--- ACTIVITY ---
The task calls for an exact retyping of the lines from the one holding "## Round 1: Arg52 to Tyr" through the end of the listing, with pictures omitted and nothing added.

--- GIVEN INFORMATION ---
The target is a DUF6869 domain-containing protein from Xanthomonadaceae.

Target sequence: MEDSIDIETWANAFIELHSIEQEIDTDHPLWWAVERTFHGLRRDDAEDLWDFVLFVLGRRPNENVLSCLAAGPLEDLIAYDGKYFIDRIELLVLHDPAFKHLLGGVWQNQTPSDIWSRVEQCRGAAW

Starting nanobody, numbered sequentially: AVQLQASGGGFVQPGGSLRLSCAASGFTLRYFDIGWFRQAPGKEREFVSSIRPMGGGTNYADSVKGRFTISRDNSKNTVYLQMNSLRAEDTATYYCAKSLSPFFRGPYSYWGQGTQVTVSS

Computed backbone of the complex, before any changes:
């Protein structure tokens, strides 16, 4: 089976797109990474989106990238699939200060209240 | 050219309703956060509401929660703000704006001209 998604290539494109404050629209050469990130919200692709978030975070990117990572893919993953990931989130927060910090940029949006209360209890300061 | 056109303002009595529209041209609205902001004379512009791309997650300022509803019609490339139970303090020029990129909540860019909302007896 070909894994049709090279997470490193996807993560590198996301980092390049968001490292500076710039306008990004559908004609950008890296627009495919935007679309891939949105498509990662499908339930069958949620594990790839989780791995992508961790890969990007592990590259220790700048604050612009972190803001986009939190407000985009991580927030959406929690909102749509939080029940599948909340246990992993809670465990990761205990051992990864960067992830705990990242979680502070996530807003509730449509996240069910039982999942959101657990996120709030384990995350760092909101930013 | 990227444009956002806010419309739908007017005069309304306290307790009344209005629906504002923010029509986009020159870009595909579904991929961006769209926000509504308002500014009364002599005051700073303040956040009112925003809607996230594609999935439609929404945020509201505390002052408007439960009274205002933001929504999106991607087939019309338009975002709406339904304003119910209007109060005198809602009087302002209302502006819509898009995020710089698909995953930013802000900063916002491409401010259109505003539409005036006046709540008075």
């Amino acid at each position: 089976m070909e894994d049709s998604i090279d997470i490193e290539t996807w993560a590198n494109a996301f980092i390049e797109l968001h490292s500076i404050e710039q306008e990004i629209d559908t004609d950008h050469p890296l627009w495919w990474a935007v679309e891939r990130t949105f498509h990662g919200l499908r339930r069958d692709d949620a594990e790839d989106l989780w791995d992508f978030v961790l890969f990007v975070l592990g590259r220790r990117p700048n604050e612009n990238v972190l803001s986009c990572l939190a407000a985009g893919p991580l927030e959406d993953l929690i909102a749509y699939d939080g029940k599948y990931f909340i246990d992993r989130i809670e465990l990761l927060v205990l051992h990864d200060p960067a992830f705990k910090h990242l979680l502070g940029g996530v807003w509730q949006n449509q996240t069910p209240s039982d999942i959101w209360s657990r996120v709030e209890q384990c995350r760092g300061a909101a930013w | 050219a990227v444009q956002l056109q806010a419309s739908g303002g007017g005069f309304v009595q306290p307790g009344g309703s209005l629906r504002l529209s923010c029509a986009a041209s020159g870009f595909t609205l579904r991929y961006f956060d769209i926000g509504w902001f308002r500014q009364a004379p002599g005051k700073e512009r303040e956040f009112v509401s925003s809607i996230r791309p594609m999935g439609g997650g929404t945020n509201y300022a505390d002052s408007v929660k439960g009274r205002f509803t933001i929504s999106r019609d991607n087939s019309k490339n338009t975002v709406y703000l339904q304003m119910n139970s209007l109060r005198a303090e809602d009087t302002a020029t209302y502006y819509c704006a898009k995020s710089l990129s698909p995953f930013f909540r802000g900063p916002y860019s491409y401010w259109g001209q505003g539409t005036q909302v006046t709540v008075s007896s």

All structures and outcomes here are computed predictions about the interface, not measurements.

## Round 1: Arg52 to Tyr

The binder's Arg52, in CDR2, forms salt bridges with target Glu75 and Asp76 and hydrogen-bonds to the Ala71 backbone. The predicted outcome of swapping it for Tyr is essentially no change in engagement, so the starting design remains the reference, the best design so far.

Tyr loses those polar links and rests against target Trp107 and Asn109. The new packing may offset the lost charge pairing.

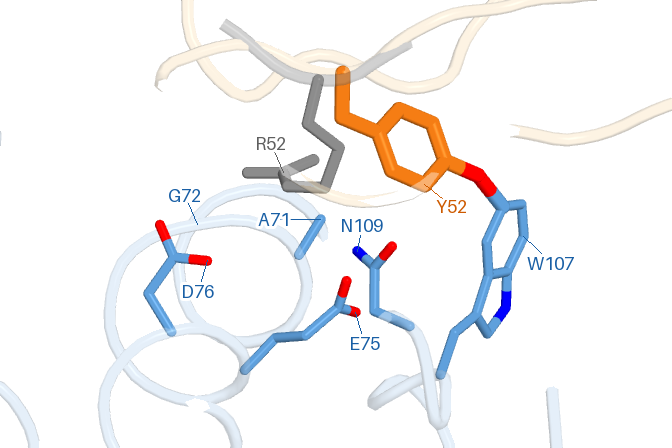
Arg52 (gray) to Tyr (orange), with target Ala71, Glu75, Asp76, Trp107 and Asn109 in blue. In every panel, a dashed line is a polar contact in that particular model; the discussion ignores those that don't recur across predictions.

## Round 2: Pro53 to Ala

--- EXERCISE ANSWER ---
## Round 1: Arg52 to Tyr

The binder's Arg52, in CDR2, forms salt bridges with target Glu75 and Asp76 and hydrogen-bonds to the Ala71 backbone. The predicted outcome of swapping it for Tyr is essentially no change in engagement, so the starting design remains the reference, the best design so far.

Tyr loses those polar links and rests against target Trp107 and Asn109. The new packing may offset the lost charge pairing.

Arg52 (gray) to Tyr (orange), with target Ala71, Glu75, Asp76, Trp107 and Asn109 in blue. In every panel, a dashed line is a polar contact in that particular model; the discussion ignores those that don't recur across predictions.

## Round 2: Pro53 to Ala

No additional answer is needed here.